_Provided records_
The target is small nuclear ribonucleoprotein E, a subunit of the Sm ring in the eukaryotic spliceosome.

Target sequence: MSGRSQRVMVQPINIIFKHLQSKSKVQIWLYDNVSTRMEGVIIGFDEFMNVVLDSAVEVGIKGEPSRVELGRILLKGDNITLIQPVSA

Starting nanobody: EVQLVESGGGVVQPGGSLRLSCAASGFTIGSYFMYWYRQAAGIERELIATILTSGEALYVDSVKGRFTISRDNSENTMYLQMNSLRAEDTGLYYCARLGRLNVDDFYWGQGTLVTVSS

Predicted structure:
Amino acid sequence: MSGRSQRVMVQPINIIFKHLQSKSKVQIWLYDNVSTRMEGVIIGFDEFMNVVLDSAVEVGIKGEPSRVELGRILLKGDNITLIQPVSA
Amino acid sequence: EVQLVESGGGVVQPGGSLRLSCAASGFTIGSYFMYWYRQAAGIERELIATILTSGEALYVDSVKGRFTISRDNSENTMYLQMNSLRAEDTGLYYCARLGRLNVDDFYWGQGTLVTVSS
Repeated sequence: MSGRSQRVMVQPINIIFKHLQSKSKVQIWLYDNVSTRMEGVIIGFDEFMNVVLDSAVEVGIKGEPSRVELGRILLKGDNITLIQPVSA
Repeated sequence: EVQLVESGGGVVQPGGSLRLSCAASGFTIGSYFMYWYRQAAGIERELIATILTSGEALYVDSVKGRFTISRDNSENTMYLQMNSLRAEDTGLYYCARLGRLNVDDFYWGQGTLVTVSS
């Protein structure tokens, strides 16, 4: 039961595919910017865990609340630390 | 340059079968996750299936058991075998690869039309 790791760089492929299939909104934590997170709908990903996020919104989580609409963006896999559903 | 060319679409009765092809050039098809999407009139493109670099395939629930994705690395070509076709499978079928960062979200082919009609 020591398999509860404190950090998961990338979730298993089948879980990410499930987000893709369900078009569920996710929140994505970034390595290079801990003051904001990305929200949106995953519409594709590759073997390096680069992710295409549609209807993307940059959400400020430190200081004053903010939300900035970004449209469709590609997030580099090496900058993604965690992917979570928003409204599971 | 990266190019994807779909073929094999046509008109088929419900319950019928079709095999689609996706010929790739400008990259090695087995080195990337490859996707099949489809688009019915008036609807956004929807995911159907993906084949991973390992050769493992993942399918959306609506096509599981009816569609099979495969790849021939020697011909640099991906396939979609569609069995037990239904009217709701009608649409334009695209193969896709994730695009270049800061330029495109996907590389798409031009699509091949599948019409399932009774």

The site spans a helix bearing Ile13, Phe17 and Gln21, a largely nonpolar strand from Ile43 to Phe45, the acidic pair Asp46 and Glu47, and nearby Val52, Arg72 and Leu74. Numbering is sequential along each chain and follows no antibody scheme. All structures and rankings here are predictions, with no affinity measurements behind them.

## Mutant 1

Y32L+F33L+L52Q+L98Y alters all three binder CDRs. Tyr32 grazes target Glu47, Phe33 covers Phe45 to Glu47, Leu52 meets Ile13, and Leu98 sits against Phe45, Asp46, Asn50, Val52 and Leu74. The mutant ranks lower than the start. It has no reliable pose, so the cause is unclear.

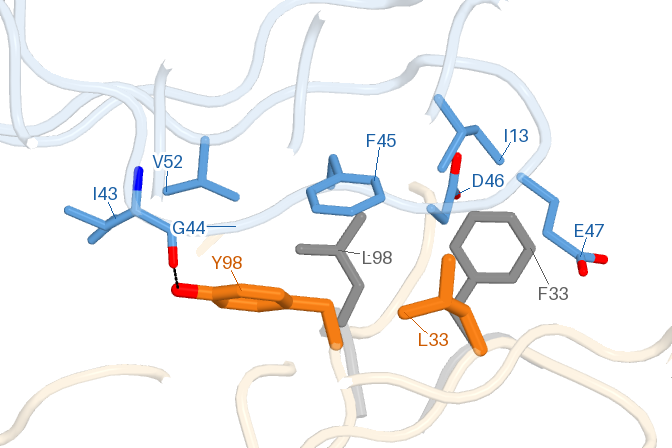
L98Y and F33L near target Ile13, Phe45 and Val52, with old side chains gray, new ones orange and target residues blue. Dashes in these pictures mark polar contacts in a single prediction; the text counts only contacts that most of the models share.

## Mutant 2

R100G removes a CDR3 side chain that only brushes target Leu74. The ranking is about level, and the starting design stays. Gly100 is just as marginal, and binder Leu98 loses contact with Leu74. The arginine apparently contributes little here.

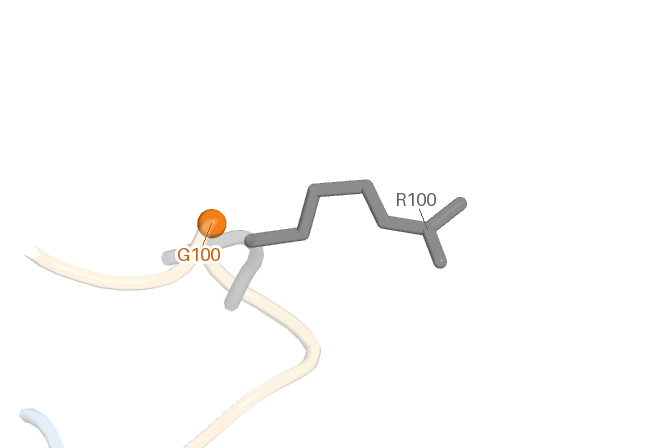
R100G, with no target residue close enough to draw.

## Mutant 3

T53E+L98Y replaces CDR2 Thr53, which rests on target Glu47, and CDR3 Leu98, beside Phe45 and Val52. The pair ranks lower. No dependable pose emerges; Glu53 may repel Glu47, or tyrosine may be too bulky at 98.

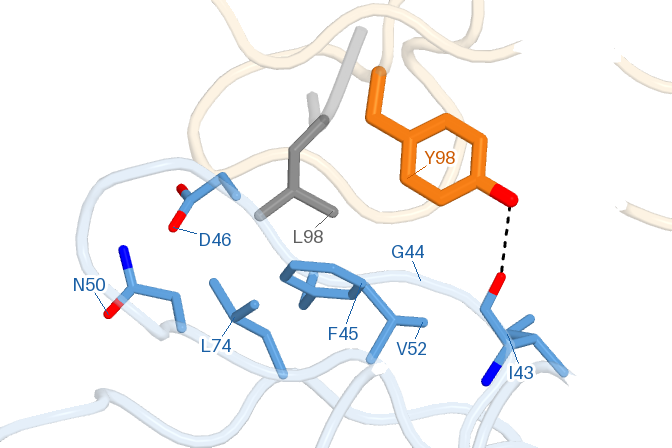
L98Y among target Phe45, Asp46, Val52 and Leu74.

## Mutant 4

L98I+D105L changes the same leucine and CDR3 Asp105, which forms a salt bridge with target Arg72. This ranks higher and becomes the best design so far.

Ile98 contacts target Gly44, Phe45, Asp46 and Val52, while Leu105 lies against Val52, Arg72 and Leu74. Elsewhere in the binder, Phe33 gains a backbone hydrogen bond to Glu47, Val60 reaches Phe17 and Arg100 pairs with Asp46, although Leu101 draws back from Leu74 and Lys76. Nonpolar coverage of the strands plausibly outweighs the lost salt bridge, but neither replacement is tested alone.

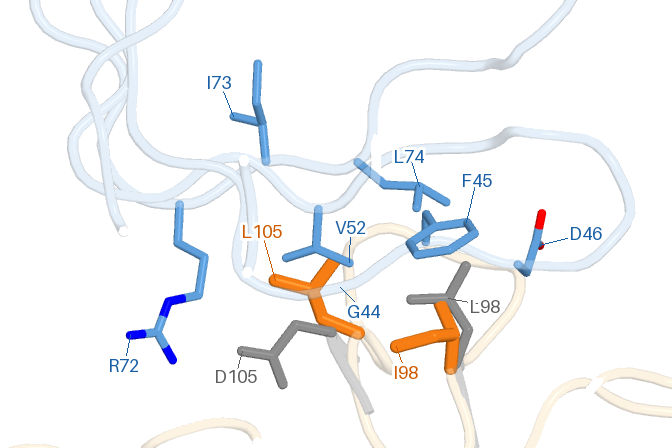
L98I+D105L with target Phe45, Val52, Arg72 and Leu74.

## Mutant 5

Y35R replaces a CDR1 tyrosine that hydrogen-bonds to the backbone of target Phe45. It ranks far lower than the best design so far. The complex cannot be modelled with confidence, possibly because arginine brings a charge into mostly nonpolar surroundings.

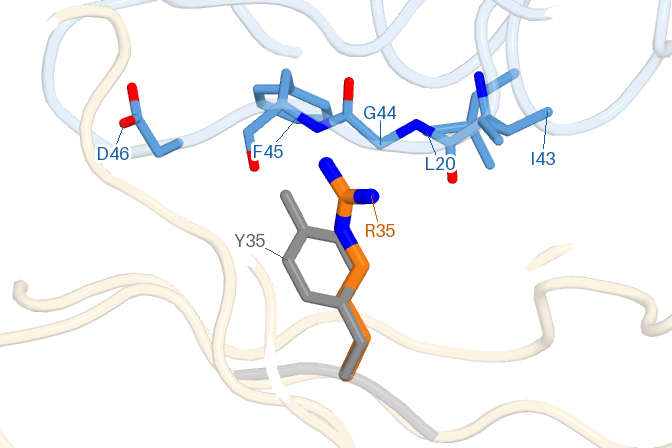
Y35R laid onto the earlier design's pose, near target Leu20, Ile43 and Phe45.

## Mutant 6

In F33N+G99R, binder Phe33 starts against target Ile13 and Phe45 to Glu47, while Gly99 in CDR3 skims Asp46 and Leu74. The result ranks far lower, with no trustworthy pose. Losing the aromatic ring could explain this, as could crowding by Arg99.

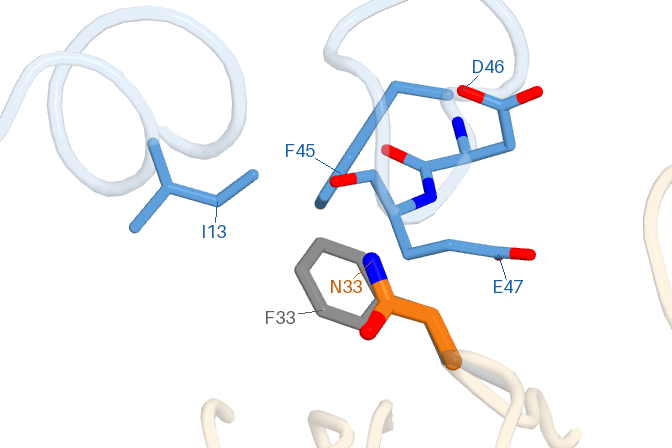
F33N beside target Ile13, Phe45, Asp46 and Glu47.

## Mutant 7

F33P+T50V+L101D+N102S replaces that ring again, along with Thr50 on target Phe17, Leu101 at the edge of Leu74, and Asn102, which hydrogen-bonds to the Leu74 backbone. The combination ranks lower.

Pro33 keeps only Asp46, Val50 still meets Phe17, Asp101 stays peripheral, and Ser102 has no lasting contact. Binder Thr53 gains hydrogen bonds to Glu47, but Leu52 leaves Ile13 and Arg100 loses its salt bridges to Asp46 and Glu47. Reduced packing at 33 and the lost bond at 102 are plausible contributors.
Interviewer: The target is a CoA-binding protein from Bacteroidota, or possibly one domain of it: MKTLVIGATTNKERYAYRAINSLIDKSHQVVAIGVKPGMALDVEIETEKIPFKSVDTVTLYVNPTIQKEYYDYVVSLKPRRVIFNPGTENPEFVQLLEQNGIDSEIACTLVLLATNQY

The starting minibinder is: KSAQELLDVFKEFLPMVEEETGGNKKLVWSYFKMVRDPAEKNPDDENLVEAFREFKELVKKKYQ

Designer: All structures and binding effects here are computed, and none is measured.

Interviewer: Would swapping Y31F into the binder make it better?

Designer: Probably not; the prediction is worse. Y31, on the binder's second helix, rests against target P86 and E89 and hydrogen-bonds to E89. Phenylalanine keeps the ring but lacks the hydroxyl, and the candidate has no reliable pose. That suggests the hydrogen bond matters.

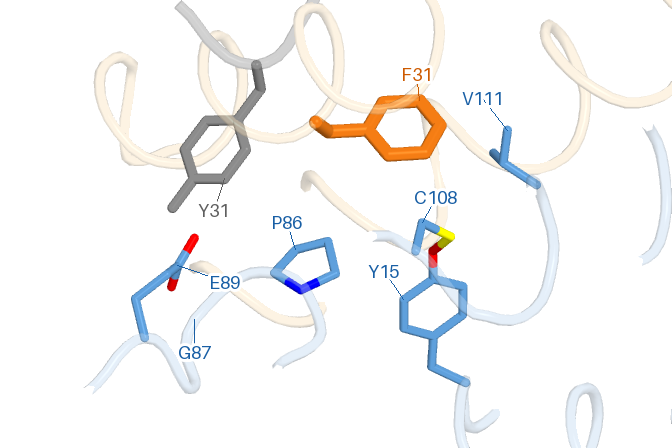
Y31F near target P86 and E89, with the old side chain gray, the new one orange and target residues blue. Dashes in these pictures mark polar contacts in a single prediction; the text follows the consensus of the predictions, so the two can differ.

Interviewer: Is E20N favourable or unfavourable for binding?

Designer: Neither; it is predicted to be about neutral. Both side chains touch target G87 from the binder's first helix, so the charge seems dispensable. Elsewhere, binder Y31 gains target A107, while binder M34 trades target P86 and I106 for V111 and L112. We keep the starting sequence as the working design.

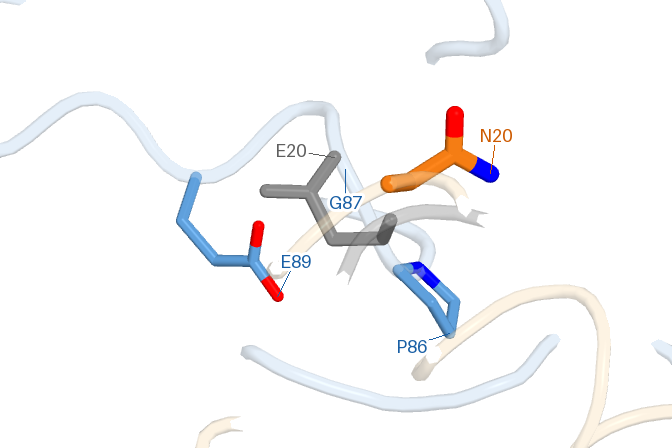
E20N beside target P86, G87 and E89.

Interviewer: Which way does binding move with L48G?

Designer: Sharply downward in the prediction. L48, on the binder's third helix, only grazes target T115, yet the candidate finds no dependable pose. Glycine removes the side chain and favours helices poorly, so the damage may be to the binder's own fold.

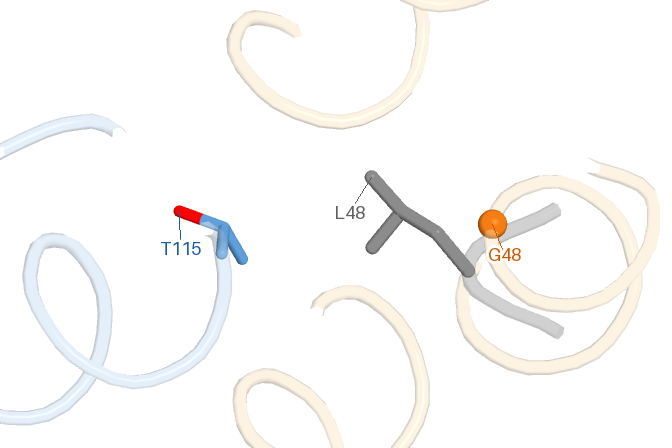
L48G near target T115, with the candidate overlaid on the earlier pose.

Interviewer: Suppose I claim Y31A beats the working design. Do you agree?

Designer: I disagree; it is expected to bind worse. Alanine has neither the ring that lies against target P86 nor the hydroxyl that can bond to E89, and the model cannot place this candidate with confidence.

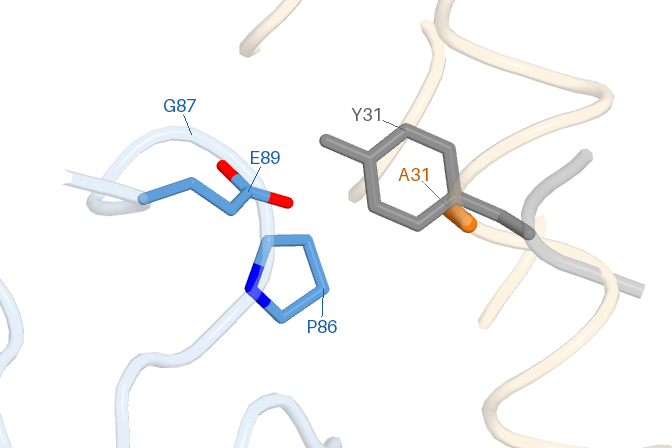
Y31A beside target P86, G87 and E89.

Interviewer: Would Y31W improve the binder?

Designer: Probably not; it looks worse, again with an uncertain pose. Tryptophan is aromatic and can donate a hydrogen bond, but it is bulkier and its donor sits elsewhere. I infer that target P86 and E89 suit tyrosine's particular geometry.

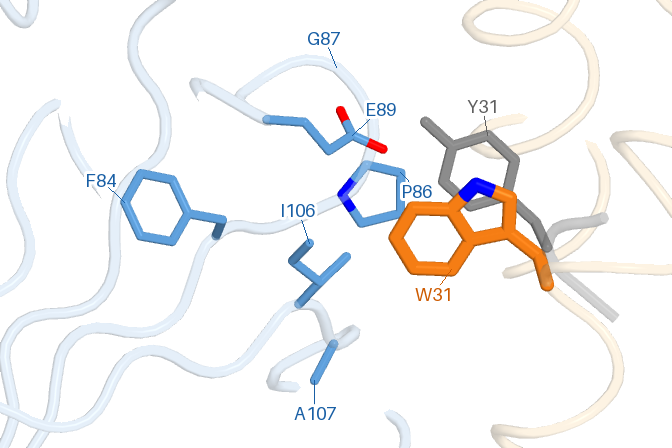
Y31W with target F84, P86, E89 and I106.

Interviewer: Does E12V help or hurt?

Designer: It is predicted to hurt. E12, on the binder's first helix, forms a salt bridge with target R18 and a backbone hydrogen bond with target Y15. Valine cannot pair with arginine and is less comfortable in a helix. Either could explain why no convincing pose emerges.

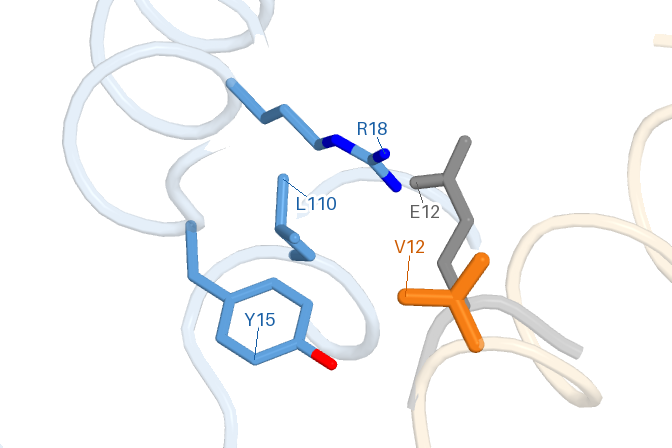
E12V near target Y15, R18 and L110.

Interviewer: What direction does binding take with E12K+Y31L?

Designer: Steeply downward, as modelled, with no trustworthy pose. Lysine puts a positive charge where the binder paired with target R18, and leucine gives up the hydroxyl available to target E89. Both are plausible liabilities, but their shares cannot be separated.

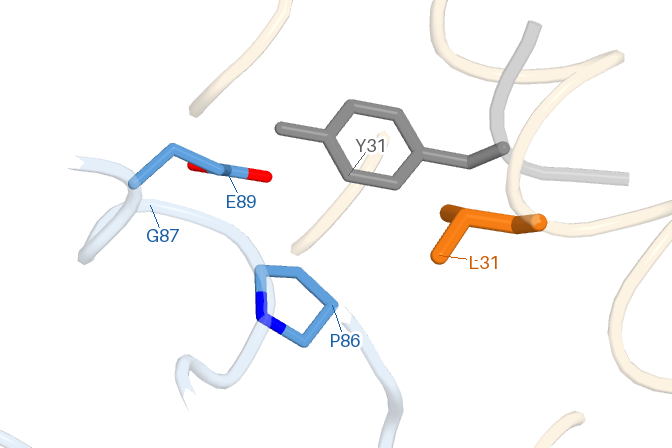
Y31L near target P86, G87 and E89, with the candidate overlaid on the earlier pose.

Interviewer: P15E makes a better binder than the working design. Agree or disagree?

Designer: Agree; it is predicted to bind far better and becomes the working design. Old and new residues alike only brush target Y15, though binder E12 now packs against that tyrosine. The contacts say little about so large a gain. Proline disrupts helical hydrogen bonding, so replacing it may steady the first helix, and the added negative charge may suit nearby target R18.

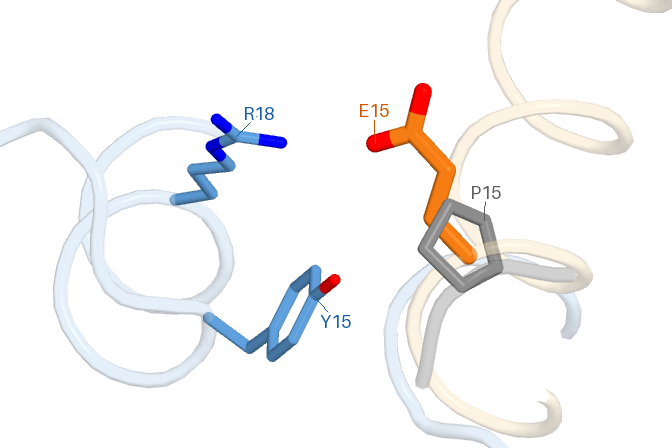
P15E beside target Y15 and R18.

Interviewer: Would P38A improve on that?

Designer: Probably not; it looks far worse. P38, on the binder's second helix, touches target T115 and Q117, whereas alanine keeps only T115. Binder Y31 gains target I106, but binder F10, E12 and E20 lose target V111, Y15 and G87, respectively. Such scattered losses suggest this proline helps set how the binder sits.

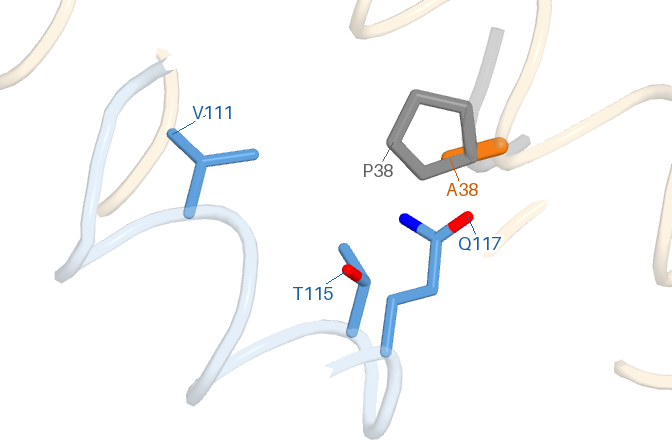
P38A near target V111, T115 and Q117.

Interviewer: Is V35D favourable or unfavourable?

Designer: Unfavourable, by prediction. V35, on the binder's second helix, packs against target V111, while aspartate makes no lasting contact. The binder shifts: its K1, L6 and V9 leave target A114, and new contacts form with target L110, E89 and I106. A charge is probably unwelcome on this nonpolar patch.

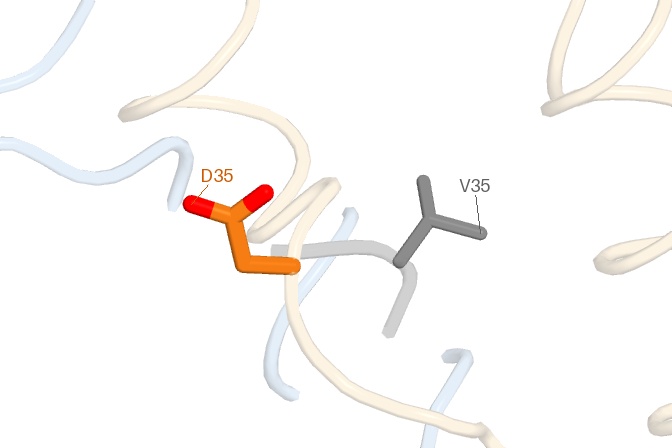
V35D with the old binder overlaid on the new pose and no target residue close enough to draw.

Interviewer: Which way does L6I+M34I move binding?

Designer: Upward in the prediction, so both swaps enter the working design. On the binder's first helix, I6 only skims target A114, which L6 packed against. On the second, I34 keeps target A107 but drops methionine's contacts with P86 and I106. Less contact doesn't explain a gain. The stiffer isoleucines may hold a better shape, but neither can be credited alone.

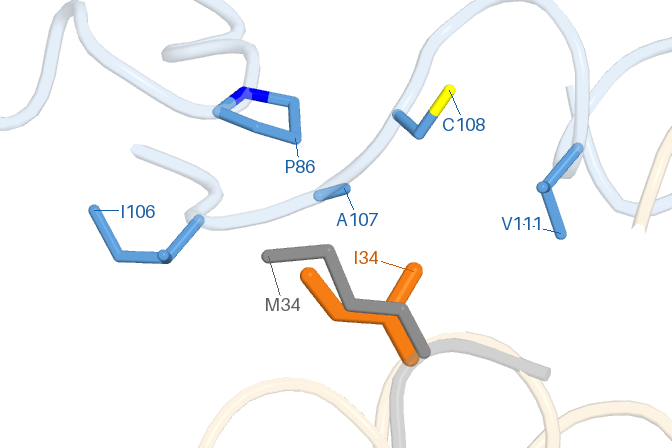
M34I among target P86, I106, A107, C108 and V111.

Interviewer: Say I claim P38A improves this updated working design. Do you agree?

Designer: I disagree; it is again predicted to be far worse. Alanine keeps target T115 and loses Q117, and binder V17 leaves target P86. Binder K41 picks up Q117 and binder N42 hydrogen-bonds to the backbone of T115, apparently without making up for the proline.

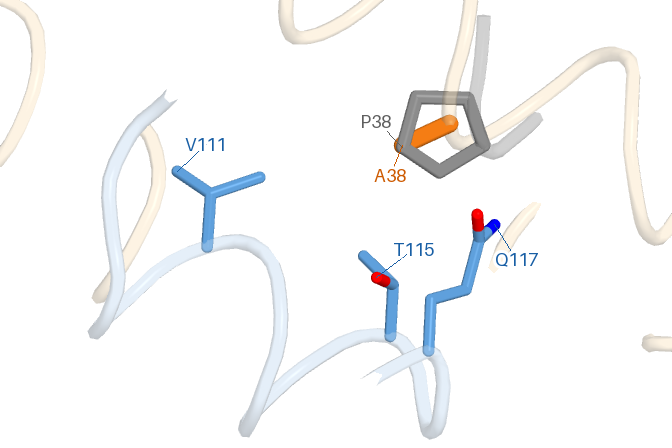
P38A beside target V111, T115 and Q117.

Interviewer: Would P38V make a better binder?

_Brief_
Count the lines of the data that contain the string "keeps", and reply with that number alone.

_Solution to the problem_
5